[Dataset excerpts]
-*-*-

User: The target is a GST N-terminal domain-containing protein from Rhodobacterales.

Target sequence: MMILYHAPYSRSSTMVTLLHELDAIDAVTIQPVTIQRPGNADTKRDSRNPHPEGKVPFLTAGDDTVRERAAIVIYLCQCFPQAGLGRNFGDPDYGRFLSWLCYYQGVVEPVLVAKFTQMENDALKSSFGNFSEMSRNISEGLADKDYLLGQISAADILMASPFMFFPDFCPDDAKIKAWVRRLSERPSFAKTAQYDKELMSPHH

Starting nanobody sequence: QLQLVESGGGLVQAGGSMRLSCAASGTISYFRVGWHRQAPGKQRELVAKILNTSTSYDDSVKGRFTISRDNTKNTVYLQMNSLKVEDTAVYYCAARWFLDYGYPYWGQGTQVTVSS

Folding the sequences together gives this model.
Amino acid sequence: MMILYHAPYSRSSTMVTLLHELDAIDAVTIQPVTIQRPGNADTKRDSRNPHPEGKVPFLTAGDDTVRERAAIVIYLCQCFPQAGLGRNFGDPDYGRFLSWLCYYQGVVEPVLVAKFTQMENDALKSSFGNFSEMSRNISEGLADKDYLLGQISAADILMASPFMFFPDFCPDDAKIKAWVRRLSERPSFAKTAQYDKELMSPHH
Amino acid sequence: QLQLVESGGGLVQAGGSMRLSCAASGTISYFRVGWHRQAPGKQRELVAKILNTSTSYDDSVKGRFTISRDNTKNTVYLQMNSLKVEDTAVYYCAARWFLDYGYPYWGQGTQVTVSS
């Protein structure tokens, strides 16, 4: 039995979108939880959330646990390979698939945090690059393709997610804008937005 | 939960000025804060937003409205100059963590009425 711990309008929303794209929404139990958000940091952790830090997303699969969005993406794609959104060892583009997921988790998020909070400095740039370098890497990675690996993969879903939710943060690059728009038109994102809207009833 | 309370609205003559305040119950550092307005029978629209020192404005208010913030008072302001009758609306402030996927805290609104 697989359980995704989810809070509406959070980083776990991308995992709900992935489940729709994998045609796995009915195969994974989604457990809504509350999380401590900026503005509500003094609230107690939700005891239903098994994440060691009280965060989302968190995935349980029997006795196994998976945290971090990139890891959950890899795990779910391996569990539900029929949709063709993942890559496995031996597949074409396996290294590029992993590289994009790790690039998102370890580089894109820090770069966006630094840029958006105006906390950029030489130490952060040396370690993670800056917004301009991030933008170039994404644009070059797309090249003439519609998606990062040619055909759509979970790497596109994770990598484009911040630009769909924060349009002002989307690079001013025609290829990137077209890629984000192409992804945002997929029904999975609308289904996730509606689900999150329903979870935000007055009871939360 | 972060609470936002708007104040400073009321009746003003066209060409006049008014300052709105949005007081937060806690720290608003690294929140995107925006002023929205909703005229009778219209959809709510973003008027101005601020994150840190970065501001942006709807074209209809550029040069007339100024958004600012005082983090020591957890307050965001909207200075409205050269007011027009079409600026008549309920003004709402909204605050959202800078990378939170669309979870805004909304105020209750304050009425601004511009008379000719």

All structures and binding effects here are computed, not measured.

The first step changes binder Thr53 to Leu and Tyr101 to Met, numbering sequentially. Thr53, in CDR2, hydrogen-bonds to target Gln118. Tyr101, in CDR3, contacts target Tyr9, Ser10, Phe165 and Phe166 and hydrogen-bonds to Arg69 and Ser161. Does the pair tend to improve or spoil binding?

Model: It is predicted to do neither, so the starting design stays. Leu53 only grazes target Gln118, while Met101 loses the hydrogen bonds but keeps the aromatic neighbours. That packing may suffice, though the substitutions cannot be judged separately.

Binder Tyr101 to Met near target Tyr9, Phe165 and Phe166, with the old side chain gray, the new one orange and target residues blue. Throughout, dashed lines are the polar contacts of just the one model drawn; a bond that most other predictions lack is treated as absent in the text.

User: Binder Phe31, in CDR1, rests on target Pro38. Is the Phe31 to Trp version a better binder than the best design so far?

-*-*-

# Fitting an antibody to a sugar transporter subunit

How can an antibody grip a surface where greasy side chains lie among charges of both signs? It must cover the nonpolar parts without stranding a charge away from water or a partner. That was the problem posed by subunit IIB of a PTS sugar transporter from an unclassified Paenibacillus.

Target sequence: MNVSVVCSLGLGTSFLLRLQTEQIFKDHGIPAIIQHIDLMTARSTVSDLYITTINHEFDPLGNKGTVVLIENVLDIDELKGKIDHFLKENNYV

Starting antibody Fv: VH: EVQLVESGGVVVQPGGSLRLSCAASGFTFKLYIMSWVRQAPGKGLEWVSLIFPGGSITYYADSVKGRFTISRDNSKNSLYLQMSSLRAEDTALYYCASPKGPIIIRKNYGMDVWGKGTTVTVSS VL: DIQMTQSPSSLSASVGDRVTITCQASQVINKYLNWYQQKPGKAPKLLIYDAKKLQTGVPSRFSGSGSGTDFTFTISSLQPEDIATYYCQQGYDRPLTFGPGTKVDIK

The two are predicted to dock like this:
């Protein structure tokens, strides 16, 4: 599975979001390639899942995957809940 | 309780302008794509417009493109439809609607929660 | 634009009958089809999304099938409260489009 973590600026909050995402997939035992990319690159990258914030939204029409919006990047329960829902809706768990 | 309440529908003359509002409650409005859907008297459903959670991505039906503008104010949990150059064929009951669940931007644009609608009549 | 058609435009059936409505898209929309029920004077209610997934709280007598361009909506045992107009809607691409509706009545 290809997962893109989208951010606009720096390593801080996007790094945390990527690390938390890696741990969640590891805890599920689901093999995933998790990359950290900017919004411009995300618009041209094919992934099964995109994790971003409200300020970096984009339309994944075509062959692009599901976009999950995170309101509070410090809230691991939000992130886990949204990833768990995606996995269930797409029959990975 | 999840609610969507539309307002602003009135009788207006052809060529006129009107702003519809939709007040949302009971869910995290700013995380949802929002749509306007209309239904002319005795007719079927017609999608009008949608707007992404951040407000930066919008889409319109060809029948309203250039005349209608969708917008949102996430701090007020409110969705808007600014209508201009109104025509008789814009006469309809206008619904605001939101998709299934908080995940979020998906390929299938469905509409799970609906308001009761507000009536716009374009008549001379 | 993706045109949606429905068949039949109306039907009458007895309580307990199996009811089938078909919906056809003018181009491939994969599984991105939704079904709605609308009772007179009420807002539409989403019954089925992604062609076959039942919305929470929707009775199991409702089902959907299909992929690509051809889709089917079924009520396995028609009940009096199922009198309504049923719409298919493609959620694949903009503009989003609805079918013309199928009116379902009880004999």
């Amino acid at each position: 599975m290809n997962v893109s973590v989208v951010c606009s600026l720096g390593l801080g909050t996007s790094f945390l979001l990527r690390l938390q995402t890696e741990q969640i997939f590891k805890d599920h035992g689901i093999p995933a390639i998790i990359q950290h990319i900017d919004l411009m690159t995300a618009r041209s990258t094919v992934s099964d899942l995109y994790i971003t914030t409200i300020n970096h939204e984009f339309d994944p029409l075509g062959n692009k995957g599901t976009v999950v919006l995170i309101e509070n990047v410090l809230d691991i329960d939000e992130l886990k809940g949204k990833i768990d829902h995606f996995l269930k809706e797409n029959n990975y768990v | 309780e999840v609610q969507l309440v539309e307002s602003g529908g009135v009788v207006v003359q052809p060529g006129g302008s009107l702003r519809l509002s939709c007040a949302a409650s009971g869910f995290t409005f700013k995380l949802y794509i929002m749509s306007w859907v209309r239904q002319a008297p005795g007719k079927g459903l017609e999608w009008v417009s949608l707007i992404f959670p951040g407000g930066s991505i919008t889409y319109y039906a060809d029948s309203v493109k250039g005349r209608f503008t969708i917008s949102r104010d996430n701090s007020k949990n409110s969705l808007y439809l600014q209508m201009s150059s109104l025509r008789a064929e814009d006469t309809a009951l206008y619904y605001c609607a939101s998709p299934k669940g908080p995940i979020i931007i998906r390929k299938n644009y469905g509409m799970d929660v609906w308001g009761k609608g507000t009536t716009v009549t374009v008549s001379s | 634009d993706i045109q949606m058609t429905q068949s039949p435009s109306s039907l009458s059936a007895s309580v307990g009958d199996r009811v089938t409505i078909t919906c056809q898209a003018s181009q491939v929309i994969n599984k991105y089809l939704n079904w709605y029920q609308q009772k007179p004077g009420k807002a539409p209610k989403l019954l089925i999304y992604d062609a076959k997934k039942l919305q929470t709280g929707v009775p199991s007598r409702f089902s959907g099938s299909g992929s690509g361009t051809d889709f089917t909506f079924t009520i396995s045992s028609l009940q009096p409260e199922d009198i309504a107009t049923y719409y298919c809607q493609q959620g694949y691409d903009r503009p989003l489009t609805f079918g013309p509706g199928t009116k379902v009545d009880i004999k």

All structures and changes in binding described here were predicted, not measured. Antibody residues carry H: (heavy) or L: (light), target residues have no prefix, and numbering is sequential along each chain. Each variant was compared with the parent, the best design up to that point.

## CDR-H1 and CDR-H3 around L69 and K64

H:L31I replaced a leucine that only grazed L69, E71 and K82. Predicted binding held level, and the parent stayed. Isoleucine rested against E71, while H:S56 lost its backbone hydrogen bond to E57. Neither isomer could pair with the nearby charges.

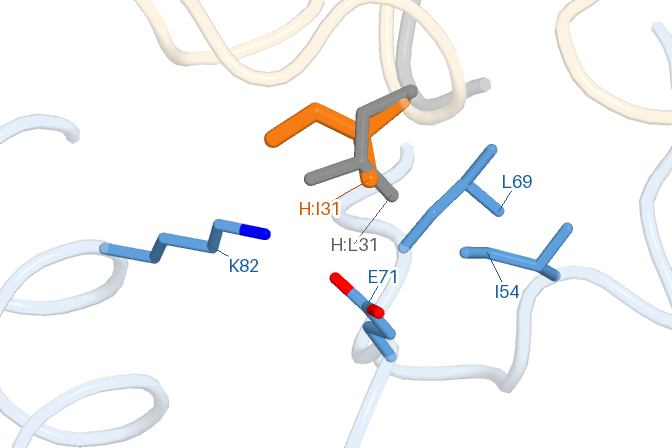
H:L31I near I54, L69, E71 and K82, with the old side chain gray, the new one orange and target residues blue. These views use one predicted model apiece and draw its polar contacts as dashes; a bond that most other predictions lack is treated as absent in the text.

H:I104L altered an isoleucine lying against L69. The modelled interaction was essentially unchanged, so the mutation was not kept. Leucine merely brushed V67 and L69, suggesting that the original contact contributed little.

-*-*-

Look through the data above. Copy every line with the string "against" in it.

[Expected output]:
H:L31I replaced a leucine that only grazed L69, E71 and K82. Predicted binding held level, and the parent stayed. Isoleucine rested against E71, while H:S56 lost its backbone hydrogen bond to E57. Neither isomer could pair with the nearby charges.
H:I104L altered an isoleucine lying against L69. The modelled interaction was essentially unchanged, so the mutation was not kept. Leucine merely brushed V67 and L69, suggesting that the original contact contributed little.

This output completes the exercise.